Fyctia
Chapitre 3
Joséphine
Je suis réveillée par la lumière du soleil qui filtre à travers les rideaux. Ce rayon me réchauffe dans mon demi-sommeil, mais ce bien être est vite assombri par cette sensation qui me hante depuis bientôt quatre ans.
Ce matin, pourtant, j’ai une impression étrange. En une fraction de seconde, l’épisode d’hier soir me revient à l’esprit : le bar, le baiser, le verre… Je me cache le visage dans un oreiller, tout à fait réveillée à présent.
Comment ai-je pu me comporter comme ça ? Comme une fille qui ne me ressemble pas. Je suis plutôt quelqu’un de réservée et raisonnable d’habitude. Alors, quoi ? Ai-je été nourrie par un élan féministe, une sorte de vengeance de l’arroseur arrosé… Cette image si proche de la réalité me fait sourire, alors que je me revois verser mon cocktail sur ce pauvre garçon.
Je me redresse dans mon lit pour remettre de l’ordre dans mes idées, mais mon regard se pose sur le réveil. L’heure qu’il indique me fait sauter de mon lit, je n’ai pas dû l’entendre sonner ! Je me précipite sous la douche. Je vais devoir faire l’impasse sur mon petit déjeuner, si je ne veux pas être en retard.

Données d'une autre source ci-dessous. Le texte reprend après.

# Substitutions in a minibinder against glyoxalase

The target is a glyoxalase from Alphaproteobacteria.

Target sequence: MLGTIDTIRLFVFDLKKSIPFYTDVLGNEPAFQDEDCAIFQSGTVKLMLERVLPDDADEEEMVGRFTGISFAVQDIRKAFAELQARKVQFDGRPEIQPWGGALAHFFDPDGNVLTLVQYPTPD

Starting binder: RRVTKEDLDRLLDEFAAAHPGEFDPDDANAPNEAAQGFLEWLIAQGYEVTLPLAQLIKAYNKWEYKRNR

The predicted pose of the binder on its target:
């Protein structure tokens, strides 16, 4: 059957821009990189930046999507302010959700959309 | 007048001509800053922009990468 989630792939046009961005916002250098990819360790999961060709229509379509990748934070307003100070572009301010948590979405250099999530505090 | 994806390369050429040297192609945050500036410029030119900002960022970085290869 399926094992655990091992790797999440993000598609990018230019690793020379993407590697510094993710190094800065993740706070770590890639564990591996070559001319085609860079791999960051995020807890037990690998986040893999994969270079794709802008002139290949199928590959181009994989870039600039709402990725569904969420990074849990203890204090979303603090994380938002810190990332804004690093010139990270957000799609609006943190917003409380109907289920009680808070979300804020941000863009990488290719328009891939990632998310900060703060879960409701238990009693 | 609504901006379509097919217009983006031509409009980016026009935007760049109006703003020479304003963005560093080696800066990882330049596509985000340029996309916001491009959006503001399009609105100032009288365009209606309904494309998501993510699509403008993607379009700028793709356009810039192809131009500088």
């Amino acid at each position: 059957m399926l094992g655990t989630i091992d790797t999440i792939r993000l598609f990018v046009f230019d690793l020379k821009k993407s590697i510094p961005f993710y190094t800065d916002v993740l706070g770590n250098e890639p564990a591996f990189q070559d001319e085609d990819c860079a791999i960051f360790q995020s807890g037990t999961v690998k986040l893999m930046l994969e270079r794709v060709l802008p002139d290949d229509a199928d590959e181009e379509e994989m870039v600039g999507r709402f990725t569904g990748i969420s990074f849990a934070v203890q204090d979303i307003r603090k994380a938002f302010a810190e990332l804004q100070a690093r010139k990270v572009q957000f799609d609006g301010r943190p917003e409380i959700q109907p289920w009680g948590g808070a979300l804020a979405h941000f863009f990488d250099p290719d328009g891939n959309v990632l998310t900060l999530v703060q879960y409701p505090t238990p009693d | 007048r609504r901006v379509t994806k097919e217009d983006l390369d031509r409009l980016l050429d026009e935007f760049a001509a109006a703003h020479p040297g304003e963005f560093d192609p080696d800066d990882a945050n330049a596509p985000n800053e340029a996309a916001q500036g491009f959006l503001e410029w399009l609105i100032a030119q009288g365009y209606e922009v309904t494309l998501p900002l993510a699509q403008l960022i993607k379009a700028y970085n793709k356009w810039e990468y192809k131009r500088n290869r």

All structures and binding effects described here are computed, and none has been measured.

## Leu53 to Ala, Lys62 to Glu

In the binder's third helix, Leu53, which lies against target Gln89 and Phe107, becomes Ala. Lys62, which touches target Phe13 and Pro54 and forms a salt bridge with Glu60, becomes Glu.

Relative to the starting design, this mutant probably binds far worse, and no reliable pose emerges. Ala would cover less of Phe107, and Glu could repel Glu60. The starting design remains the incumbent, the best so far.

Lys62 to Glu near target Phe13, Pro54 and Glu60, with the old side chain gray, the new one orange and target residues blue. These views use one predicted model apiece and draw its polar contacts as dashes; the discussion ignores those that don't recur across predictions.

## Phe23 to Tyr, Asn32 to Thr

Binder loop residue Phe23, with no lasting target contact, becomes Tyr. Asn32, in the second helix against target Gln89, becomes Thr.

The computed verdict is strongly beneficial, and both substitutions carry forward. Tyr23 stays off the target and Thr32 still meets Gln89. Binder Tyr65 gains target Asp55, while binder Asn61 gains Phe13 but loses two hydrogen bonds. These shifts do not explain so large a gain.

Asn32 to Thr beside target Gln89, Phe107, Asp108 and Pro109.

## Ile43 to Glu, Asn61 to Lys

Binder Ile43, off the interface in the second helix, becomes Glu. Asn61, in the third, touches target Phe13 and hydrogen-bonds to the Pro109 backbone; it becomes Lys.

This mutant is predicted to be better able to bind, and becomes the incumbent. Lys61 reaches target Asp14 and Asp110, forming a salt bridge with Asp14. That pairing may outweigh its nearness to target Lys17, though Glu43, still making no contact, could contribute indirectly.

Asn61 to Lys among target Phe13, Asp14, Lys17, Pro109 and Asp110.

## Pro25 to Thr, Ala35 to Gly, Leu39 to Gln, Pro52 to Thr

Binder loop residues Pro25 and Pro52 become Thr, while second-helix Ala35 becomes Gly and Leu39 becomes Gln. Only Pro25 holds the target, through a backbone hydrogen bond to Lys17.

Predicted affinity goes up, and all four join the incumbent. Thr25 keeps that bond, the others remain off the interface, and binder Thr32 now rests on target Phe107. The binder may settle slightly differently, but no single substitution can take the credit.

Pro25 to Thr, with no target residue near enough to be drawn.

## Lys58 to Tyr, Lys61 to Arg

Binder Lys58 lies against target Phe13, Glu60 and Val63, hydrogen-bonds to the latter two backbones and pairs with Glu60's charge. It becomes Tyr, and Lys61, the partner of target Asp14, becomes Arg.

J’aurais pourtant bien besoin d’un café. Mes nuits sont agitées, et les cauchemars s’intensifient à mesure que les jours passent. Je chasse cette pensée en secouant la tête, et me concentre sur l’eau chaude qui me réchauffe l’âme et le corps. J’enfile une tenue habillée mais confortable. Je n’aurai pas le temps de repasser par l’appartement ce soir avant de partir pour Paris. Je sèche rapidement mes cheveux, me maquille légèrement, mets mes escarpins et me saisis de ma valise avant de me diriger vers la porte de mon appartement. Je prends le temps d’un dernier regard en arrière pour m’assurer que tout est en ordre, et que je n’ai rien oublié.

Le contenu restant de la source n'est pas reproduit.